Alzheimer’s disease (AD) is the most common neurodegenerative disorder among the elderly. A growing list of mutations have been implicated in increasing an individual’s risk for developing this disorder. However, the underlying mechanisms that lead to the initiation or progression of neurodegeneration are not fully understood. A team of researchers at Texas Children’s Hospital and Baylor College of Medicine has found a new role for a gene family comprising three transmembrane domain proteins in regulating neuronal survival and degeneration. The study was published in the PLoS Genetics journal.
In 2016, Dr. Shinya Yamamoto, investigator at the Jan and Dan Duncan Neurological Research Institute at Texas Children’s Hospital and faculty member at Baylor College, along with Dr. Joshua M. Shulman and Howard Hughes Medical Institute investigator, Dr.

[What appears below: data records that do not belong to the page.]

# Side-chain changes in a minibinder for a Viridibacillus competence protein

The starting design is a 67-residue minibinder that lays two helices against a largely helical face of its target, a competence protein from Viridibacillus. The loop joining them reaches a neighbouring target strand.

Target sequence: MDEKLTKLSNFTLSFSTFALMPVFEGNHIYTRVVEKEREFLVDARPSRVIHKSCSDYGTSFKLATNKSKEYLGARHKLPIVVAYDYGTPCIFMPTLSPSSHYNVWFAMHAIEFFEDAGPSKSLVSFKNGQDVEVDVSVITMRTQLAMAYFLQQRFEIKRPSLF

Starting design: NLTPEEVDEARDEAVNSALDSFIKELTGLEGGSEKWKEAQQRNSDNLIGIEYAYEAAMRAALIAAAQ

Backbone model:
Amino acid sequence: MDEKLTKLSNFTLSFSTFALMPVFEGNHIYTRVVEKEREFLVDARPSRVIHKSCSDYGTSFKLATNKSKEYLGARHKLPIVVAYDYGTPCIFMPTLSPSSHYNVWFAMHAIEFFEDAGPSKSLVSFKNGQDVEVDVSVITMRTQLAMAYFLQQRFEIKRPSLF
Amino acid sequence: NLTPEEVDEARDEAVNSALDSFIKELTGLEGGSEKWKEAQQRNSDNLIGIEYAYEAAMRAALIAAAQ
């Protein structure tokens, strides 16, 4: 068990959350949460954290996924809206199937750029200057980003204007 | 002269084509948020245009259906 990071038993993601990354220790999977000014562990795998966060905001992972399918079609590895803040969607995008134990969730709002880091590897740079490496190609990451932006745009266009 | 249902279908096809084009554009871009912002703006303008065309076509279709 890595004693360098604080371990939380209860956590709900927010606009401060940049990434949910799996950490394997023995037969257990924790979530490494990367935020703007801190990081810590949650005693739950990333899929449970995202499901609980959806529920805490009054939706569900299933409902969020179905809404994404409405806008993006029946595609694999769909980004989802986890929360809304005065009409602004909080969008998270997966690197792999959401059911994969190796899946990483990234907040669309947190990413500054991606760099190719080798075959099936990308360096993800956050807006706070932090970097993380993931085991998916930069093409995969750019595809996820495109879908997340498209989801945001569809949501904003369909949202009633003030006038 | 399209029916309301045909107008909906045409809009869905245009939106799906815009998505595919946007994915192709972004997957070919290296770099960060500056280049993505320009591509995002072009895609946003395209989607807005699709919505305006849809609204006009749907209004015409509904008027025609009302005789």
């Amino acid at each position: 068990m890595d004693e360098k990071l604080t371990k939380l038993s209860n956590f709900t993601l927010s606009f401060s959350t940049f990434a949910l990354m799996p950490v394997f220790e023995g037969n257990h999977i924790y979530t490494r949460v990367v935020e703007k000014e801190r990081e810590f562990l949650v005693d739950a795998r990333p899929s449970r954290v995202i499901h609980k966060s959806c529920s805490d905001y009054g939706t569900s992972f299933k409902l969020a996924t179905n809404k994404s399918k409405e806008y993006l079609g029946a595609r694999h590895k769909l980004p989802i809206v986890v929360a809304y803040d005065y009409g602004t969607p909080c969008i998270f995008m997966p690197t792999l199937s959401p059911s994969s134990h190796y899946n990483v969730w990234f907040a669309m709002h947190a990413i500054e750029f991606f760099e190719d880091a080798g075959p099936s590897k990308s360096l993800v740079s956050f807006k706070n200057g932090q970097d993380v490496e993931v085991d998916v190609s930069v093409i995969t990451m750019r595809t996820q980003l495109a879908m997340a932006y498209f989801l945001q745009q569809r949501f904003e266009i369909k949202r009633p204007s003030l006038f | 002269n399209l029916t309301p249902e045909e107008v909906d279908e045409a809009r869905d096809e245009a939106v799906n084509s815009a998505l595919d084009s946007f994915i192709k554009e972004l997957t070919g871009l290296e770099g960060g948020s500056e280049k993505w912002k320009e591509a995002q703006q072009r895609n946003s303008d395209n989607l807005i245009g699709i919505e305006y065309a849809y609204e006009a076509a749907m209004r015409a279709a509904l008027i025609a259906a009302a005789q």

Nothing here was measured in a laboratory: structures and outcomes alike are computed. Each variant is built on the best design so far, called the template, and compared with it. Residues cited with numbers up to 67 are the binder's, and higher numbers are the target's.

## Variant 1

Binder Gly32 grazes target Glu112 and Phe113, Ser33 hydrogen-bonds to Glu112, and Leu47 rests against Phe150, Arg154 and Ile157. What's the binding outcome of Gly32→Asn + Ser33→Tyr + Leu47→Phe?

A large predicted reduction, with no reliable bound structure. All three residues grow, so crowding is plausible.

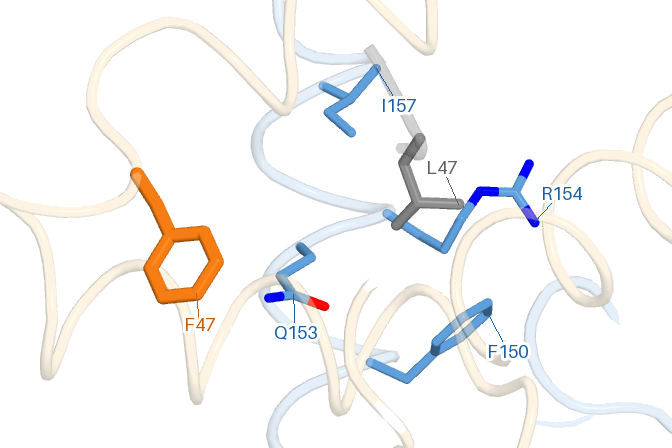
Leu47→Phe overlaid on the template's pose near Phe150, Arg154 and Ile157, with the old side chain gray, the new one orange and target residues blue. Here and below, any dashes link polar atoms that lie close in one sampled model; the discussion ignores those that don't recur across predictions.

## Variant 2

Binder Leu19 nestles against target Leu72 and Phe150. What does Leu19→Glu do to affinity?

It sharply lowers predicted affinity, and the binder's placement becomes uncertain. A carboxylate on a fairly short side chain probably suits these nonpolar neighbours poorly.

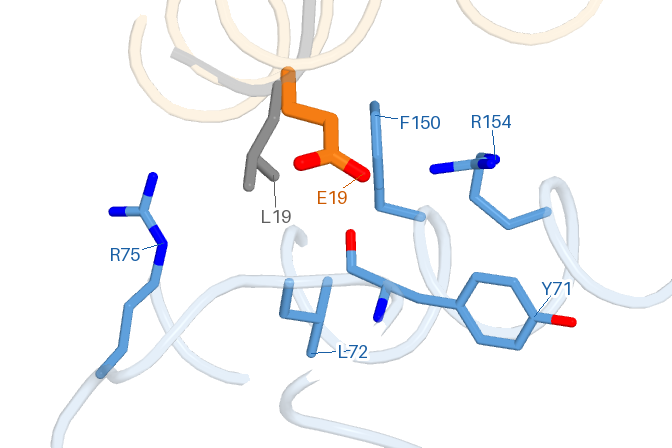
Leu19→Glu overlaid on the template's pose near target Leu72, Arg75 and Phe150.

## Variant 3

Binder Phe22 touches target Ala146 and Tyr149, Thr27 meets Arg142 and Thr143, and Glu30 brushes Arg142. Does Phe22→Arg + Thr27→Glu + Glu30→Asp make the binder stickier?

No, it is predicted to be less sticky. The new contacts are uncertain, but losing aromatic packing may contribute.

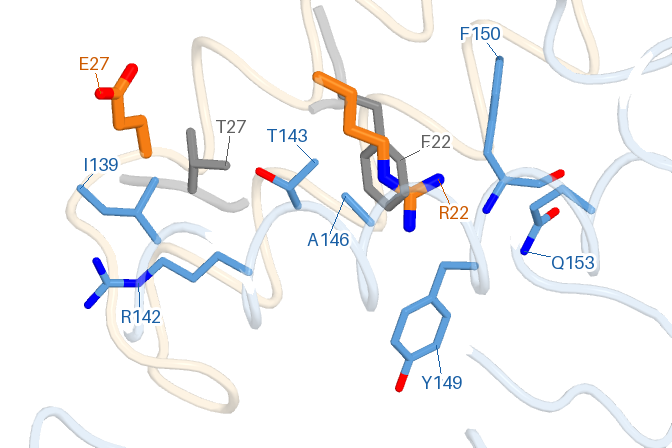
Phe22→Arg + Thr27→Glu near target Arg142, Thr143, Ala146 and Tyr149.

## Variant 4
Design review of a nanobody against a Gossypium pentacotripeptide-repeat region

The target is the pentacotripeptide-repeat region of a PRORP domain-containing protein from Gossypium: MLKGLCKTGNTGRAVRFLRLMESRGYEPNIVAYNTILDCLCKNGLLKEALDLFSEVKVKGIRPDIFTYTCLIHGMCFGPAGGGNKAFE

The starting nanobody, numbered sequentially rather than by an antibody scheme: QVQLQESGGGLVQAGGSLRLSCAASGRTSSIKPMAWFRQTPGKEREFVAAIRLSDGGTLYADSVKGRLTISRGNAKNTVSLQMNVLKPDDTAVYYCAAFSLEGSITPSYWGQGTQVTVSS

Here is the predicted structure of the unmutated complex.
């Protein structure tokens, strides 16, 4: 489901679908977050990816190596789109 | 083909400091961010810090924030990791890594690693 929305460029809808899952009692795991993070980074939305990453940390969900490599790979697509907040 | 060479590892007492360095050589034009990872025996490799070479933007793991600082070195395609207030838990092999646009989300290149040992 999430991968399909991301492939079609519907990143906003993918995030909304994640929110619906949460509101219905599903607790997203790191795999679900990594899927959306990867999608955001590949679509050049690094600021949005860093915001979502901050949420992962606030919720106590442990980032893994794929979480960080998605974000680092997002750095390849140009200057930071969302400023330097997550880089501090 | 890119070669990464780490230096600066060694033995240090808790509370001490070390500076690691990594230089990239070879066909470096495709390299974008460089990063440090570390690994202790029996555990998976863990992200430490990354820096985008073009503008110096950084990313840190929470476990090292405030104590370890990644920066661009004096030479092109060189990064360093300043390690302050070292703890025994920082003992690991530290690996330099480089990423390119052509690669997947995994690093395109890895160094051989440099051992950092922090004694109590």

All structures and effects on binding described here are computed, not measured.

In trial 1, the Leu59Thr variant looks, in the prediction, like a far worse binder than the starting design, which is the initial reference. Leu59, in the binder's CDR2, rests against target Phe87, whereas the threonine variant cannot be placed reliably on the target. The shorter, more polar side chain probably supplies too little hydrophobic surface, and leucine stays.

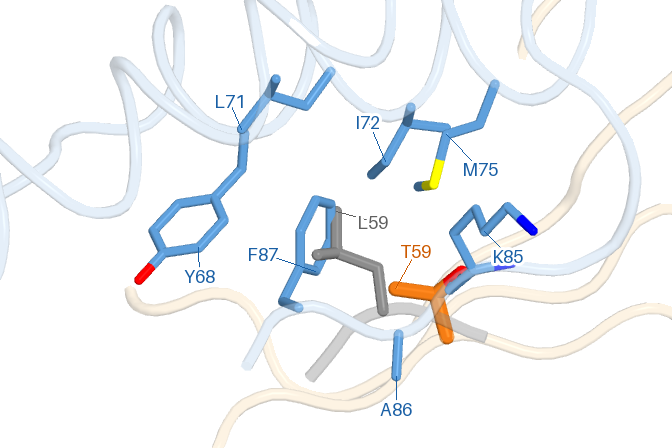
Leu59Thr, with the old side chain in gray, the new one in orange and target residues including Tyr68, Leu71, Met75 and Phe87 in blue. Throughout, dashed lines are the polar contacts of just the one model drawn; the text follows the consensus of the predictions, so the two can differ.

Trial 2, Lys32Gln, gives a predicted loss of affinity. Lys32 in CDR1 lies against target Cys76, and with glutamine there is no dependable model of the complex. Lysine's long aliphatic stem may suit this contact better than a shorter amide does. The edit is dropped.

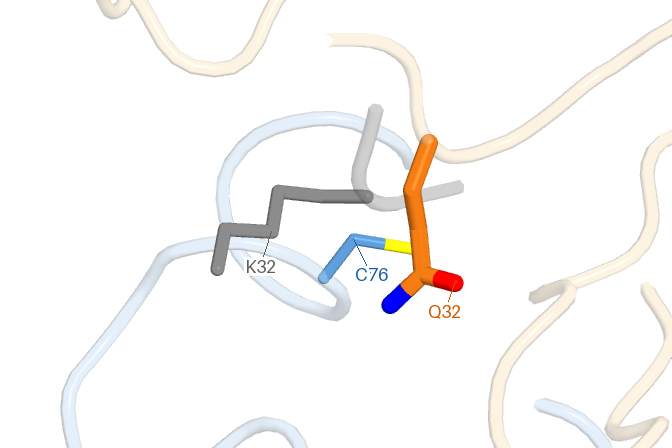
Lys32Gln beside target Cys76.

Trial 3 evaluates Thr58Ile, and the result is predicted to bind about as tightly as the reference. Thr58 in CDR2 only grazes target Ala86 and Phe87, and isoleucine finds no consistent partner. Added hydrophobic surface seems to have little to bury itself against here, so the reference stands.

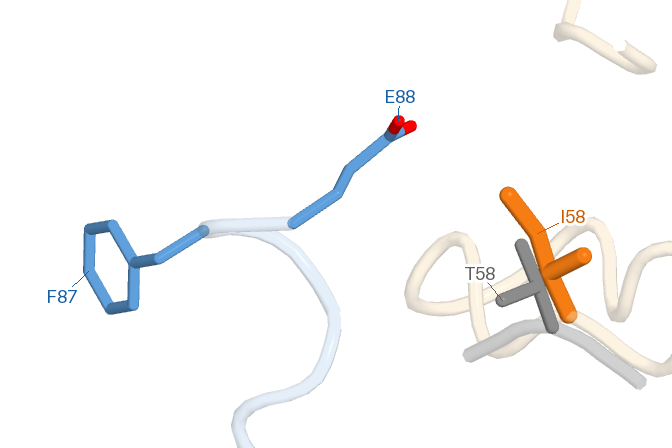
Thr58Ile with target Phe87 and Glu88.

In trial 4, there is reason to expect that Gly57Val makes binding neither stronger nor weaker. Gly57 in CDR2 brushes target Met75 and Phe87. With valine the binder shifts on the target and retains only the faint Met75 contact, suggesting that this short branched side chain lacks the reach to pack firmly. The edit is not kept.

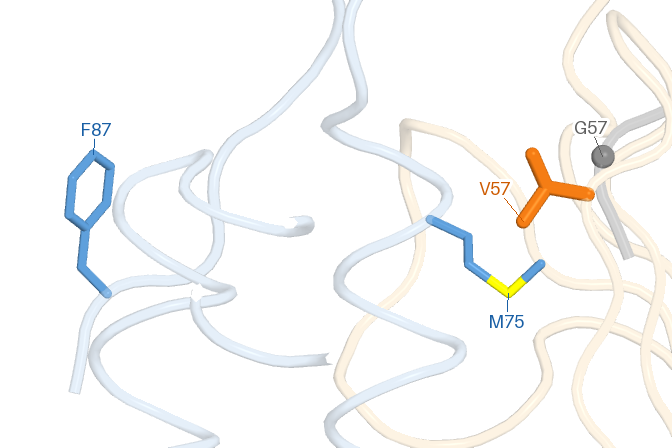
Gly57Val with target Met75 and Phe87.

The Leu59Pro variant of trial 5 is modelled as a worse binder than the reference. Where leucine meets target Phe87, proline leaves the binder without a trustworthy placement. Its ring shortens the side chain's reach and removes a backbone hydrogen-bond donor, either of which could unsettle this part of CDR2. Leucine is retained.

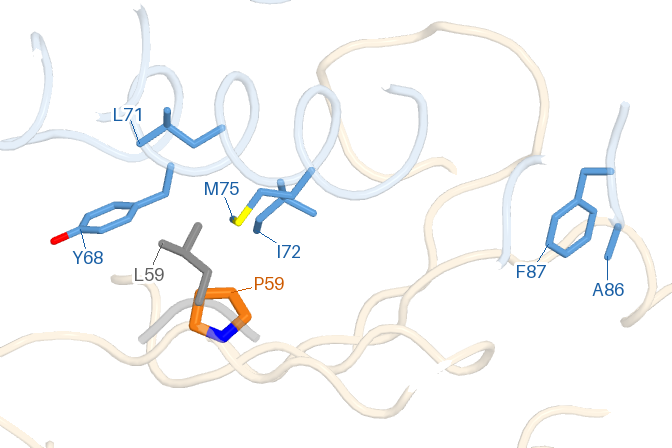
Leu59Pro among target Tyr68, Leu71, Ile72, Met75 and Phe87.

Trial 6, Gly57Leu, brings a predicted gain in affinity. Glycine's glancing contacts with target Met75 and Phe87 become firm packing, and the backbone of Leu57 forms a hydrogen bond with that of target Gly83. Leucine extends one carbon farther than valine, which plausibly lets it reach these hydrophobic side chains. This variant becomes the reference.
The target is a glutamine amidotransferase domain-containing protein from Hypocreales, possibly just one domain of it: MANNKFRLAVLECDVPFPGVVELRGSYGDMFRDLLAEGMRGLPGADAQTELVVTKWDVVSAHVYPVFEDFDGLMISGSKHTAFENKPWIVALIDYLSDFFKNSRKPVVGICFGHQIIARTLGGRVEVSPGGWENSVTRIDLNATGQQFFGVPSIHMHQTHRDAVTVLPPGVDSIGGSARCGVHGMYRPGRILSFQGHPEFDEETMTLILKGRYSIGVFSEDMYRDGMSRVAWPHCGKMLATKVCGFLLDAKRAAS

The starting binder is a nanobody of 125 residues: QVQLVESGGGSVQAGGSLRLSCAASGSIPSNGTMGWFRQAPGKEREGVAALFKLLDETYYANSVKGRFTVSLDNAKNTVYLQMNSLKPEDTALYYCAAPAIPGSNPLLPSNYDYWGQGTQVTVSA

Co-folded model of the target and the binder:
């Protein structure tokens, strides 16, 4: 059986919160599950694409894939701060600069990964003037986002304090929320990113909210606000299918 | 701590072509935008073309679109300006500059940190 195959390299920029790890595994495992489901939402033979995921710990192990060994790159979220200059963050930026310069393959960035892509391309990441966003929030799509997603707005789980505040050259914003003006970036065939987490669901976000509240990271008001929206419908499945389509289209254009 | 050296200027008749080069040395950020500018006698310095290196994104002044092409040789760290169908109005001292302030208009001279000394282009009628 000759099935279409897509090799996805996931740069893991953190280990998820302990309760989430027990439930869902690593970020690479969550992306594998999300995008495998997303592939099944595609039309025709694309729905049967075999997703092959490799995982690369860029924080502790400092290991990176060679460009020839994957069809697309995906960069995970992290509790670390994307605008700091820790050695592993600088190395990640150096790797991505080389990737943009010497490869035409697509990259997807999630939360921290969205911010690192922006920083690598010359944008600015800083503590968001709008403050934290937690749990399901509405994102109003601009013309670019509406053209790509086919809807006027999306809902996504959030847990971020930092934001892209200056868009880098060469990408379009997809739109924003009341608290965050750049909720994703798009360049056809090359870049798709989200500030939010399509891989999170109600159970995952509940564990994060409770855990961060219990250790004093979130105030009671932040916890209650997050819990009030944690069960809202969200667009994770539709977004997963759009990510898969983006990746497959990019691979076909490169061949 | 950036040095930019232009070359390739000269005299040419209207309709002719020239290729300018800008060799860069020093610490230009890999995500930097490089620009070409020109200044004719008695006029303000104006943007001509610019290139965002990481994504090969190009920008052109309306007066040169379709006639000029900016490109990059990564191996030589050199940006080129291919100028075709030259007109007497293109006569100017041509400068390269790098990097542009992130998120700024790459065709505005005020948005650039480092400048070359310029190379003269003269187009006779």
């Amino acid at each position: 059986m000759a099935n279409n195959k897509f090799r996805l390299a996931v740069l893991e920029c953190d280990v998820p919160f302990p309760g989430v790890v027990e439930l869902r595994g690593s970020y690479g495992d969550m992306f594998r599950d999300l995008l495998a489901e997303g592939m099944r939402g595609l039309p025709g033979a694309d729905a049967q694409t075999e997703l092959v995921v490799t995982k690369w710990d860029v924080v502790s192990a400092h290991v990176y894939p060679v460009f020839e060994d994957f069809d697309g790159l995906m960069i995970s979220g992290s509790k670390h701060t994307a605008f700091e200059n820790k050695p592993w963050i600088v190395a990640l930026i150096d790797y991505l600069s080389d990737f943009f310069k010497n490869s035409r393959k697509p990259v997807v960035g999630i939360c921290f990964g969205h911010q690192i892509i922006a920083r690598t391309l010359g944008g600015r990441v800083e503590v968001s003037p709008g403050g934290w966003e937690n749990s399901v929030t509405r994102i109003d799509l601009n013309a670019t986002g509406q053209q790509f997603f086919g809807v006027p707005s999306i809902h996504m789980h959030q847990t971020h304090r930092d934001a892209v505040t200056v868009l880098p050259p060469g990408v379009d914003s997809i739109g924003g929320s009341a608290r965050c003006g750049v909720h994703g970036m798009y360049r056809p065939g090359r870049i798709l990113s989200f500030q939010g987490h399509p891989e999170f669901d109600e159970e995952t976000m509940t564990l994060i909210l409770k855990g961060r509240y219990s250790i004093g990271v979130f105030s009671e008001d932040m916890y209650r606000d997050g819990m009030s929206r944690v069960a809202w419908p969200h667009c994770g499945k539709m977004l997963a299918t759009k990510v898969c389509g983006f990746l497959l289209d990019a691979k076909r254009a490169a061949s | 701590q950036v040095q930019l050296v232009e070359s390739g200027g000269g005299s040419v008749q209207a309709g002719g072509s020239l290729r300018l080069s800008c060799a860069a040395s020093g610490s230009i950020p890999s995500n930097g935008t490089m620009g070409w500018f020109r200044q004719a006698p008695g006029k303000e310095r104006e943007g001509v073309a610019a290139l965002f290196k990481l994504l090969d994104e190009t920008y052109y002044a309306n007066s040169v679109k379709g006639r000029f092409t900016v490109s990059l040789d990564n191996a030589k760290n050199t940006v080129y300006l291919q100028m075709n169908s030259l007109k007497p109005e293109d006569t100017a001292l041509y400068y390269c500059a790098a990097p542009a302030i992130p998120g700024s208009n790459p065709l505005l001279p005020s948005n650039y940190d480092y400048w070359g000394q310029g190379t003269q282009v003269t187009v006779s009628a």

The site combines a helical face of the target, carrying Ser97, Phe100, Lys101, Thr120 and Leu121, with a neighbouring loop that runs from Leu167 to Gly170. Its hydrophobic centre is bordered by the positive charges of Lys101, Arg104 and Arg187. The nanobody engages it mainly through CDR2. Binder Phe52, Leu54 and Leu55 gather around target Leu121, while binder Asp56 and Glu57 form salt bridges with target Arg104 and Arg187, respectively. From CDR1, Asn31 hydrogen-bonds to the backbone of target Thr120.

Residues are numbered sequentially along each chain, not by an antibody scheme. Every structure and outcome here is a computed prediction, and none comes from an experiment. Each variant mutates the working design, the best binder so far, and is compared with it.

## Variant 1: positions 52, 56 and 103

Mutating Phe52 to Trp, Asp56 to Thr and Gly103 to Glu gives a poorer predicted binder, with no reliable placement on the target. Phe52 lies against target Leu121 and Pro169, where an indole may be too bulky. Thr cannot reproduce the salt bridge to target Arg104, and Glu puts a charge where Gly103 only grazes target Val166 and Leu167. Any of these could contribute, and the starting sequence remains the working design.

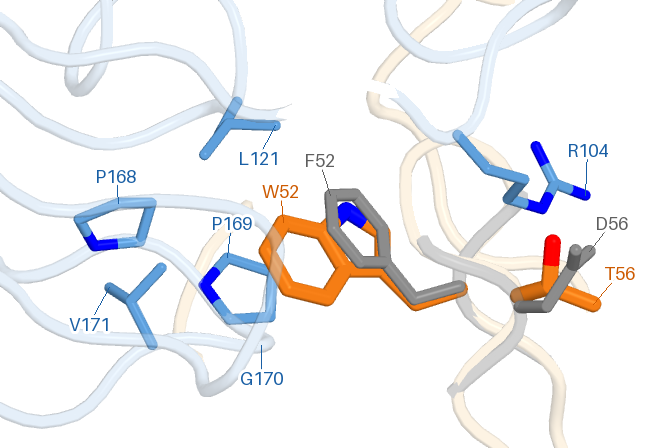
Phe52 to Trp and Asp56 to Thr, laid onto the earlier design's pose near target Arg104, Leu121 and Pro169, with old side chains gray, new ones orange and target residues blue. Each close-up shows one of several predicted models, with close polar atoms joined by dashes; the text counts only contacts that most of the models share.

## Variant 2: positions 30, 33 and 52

Hugo J. Bellen, also faculty at the Duncan NRI and Baylor College, participated in a large multi-center collaborative study that provided the first evidence of a potential role for TM2D3 in AD. In that study, researchers compared exomes (i.e., the protein-coding part of the genome) of 1,393 patients with late-onset Alzheimer’s disease (LOAD) to the exomes of 8,141 neurologically healthy control individuals.
“Our previous study showed that people who had a rare variant in TM2D3 gene had an approximately seven-fold higher risk of developing AD than individuals without that variant,” Yamamoto said. “However, since very little was known about the biology of this new gene and other members of this gene family, we had no clue as to why this variant was so impactful in increasing the risk of AD. We were intrigued by this observation and were motivated to delve deeper to better understand the biology of this gene family.”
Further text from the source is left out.